RAW DATA:
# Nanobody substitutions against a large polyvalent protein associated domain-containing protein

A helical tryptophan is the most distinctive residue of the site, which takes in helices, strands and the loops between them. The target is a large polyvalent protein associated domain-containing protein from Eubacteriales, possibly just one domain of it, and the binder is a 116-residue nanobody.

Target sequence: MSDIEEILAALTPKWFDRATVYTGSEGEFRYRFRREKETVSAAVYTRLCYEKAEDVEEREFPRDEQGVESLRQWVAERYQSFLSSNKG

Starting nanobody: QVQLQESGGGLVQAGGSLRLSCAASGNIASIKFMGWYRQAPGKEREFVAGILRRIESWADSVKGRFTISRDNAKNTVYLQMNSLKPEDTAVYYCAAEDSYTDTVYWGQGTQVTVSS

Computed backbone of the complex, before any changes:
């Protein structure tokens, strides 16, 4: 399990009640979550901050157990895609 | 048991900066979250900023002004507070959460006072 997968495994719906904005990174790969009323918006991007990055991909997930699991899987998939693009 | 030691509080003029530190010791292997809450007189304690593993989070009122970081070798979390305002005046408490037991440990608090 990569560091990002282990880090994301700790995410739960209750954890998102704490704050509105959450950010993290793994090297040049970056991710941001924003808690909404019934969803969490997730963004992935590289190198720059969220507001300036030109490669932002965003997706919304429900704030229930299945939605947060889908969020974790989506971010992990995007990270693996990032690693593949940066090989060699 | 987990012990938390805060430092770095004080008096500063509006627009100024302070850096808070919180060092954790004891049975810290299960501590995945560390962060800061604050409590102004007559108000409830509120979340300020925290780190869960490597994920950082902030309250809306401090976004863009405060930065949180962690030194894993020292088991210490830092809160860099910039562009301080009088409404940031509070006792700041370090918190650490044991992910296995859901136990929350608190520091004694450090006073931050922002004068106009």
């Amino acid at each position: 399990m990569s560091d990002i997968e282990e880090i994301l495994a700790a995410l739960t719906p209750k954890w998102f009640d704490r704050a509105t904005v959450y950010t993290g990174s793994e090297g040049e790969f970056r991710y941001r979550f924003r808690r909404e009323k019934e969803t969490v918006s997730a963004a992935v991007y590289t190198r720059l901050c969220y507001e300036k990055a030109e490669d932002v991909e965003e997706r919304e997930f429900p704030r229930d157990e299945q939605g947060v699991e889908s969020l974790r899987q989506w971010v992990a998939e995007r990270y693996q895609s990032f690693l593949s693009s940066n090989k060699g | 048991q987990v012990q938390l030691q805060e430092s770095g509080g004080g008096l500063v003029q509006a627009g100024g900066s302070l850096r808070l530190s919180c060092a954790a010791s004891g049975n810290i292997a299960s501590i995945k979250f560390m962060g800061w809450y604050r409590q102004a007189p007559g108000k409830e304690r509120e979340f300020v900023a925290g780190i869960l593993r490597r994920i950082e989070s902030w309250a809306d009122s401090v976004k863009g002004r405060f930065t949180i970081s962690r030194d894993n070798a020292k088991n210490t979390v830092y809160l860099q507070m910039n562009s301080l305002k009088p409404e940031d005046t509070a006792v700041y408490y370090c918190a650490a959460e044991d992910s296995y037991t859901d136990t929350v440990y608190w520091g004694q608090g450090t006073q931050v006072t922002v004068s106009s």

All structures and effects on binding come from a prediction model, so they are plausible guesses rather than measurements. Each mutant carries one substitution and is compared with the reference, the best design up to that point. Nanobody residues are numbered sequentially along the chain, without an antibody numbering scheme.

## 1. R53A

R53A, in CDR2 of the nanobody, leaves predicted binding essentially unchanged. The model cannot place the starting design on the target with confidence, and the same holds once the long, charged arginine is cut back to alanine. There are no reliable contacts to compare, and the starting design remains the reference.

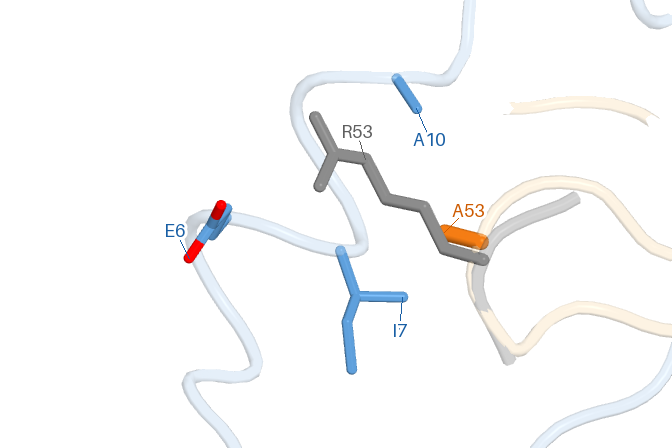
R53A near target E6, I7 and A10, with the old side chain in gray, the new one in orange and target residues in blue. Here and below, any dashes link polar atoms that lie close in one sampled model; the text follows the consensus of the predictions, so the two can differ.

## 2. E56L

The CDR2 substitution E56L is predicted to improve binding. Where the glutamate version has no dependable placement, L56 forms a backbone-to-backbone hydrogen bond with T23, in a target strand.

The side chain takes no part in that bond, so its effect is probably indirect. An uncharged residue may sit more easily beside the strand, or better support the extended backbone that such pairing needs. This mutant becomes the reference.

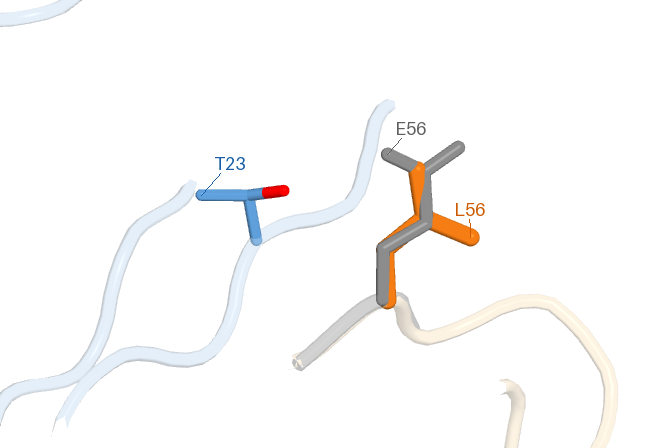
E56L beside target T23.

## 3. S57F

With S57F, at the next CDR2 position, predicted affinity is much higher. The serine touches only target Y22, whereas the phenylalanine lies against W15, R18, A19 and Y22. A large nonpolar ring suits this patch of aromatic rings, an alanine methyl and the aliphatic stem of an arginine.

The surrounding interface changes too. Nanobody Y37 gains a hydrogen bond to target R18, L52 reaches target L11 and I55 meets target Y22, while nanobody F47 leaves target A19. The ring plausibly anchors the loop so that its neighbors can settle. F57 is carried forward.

REQUIRED WORK:
What is the number of lines in the listing above that contain the string "design"? Give only the number.

FINISHED EXERCISE:
2